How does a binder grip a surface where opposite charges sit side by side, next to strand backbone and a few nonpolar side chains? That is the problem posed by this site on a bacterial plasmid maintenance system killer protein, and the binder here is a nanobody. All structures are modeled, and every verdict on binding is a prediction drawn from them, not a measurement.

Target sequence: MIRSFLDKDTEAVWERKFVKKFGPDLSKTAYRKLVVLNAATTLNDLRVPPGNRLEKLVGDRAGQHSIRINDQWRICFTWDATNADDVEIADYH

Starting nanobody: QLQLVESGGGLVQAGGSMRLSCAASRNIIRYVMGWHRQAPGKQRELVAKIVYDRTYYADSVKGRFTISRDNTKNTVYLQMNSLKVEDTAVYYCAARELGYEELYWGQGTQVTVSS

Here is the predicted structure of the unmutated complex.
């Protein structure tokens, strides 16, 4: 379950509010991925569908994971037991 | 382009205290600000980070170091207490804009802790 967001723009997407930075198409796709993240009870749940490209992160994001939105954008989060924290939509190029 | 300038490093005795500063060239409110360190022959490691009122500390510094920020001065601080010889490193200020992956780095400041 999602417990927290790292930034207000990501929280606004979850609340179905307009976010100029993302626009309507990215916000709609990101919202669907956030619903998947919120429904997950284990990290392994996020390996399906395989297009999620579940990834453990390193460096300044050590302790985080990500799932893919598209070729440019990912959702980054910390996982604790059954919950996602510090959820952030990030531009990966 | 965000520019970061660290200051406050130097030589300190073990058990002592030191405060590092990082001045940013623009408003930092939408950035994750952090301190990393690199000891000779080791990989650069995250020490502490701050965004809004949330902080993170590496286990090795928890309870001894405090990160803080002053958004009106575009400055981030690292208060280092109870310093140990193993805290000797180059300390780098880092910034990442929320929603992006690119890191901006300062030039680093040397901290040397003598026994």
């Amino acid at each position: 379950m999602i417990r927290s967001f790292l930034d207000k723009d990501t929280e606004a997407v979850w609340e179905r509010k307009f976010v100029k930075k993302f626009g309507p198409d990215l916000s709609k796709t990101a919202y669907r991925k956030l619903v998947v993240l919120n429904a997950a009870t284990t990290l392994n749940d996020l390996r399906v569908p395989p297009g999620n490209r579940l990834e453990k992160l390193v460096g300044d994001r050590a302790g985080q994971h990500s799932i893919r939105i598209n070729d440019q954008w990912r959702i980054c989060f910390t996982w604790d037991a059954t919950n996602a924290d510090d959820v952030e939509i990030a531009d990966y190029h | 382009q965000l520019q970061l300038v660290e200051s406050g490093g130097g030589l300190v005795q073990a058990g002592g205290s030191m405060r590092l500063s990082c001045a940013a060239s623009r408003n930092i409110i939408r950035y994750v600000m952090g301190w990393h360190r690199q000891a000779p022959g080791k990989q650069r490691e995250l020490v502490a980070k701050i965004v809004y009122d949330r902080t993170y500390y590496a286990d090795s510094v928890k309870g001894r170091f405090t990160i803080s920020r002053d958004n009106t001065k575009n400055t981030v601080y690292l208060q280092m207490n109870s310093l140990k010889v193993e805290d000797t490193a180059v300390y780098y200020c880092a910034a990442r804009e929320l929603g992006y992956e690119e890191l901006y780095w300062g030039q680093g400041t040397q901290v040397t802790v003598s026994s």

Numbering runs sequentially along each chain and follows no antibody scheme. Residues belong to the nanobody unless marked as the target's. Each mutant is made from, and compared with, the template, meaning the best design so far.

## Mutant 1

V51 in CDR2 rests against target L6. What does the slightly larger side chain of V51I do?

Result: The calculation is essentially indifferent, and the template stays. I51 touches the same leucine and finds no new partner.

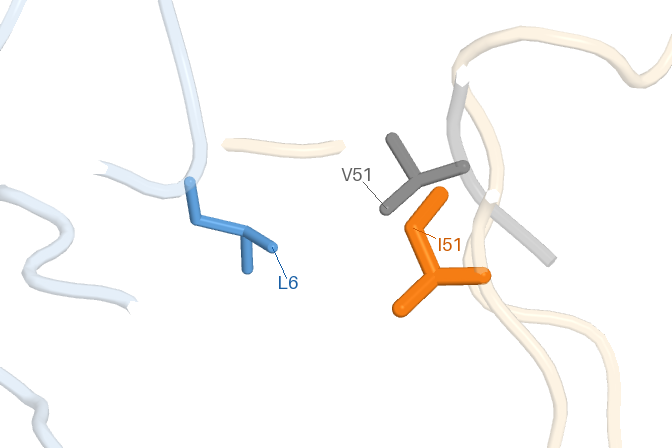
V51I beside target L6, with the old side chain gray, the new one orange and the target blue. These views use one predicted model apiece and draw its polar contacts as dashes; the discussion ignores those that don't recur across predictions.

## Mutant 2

YOUR INSTRUCTIONS:
Restate each entry exactly, omitting pictures.

EXPECTED ANSWER:
How does a binder grip a surface where opposite charges sit side by side, next to strand backbone and a few nonpolar side chains? That is the problem posed by this site on a bacterial plasmid maintenance system killer protein, and the binder here is a nanobody. All structures are modeled, and every verdict on binding is a prediction drawn from them, not a measurement.

Target sequence: MIRSFLDKDTEAVWERKFVKKFGPDLSKTAYRKLVVLNAATTLNDLRVPPGNRLEKLVGDRAGQHSIRINDQWRICFTWDATNADDVEIADYH

Starting nanobody: QLQLVESGGGLVQAGGSMRLSCAASRNIIRYVMGWHRQAPGKQRELVAKIVYDRTYYADSVKGRFTISRDNTKNTVYLQMNSLKVEDTAVYYCAARELGYEELYWGQGTQVTVSS

Here is the predicted structure of the unmutated complex.
């Protein structure tokens, strides 16, 4: 379950509010991925569908994971037991 | 382009205290600000980070170091207490804009802790 967001723009997407930075198409796709993240009870749940490209992160994001939105954008989060924290939509190029 | 300038490093005795500063060239409110360190022959490691009122500390510094920020001065601080010889490193200020992956780095400041 999602417990927290790292930034207000990501929280606004979850609340179905307009976010100029993302626009309507990215916000709609990101919202669907956030619903998947919120429904997950284990990290392994996020390996399906395989297009999620579940990834453990390193460096300044050590302790985080990500799932893919598209070729440019990912959702980054910390996982604790059954919950996602510090959820952030990030531009990966 | 965000520019970061660290200051406050130097030589300190073990058990002592030191405060590092990082001045940013623009408003930092939408950035994750952090301190990393690199000891000779080791990989650069995250020490502490701050965004809004949330902080993170590496286990090795928890309870001894405090990160803080002053958004009106575009400055981030690292208060280092109870310093140990193993805290000797180059300390780098880092910034990442929320929603992006690119890191901006300062030039680093040397901290040397003598026994």
């Amino acid at each position: 379950m999602i417990r927290s967001f790292l930034d207000k723009d990501t929280e606004a997407v979850w609340e179905r509010k307009f976010v100029k930075k993302f626009g309507p198409d990215l916000s709609k796709t990101a919202y669907r991925k956030l619903v998947v993240l919120n429904a997950a009870t284990t990290l392994n749940d996020l390996r399906v569908p395989p297009g999620n490209r579940l990834e453990k992160l390193v460096g300044d994001r050590a302790g985080q994971h990500s799932i893919r939105i598209n070729d440019q954008w990912r959702i980054c989060f910390t996982w604790d037991a059954t919950n996602a924290d510090d959820v952030e939509i990030a531009d990966y190029h | 382009q965000l520019q970061l300038v660290e200051s406050g490093g130097g030589l300190v005795q073990a058990g002592g205290s030191m405060r590092l500063s990082c001045a940013a060239s623009r408003n930092i409110i939408r950035y994750v600000m952090g301190w990393h360190r690199q000891a000779p022959g080791k990989q650069r490691e995250l020490v502490a980070k701050i965004v809004y009122d949330r902080t993170y500390y590496a286990d090795s510094v928890k309870g001894r170091f405090t990160i803080s920020r002053d958004n009106t001065k575009n400055t981030v601080y690292l208060q280092m207490n109870s310093l140990k010889v193993e805290d000797t490193a180059v300390y780098y200020c880092a910034a990442r804009e929320l929603g992006y992956e690119e890191l901006y780095w300062g030039q680093g400041t040397q901290v040397t802790v003598s026994s």

Numbering runs sequentially along each chain and follows no antibody scheme. Residues belong to the nanobody unless marked as the target's. Each mutant is made from, and compared with, the template, meaning the best design so far.

## Mutant 1

V51 in CDR2 rests against target L6. What does the slightly larger side chain of V51I do?

Result: The calculation is essentially indifferent, and the template stays. I51 touches the same leucine and finds no new partner.

V51I beside target L6, with the old side chain gray, the new one orange and the target blue. These views use one predicted model apiece and draw its polar contacts as dashes; the discussion ignores those that don't recur across predictions.

## Mutant 2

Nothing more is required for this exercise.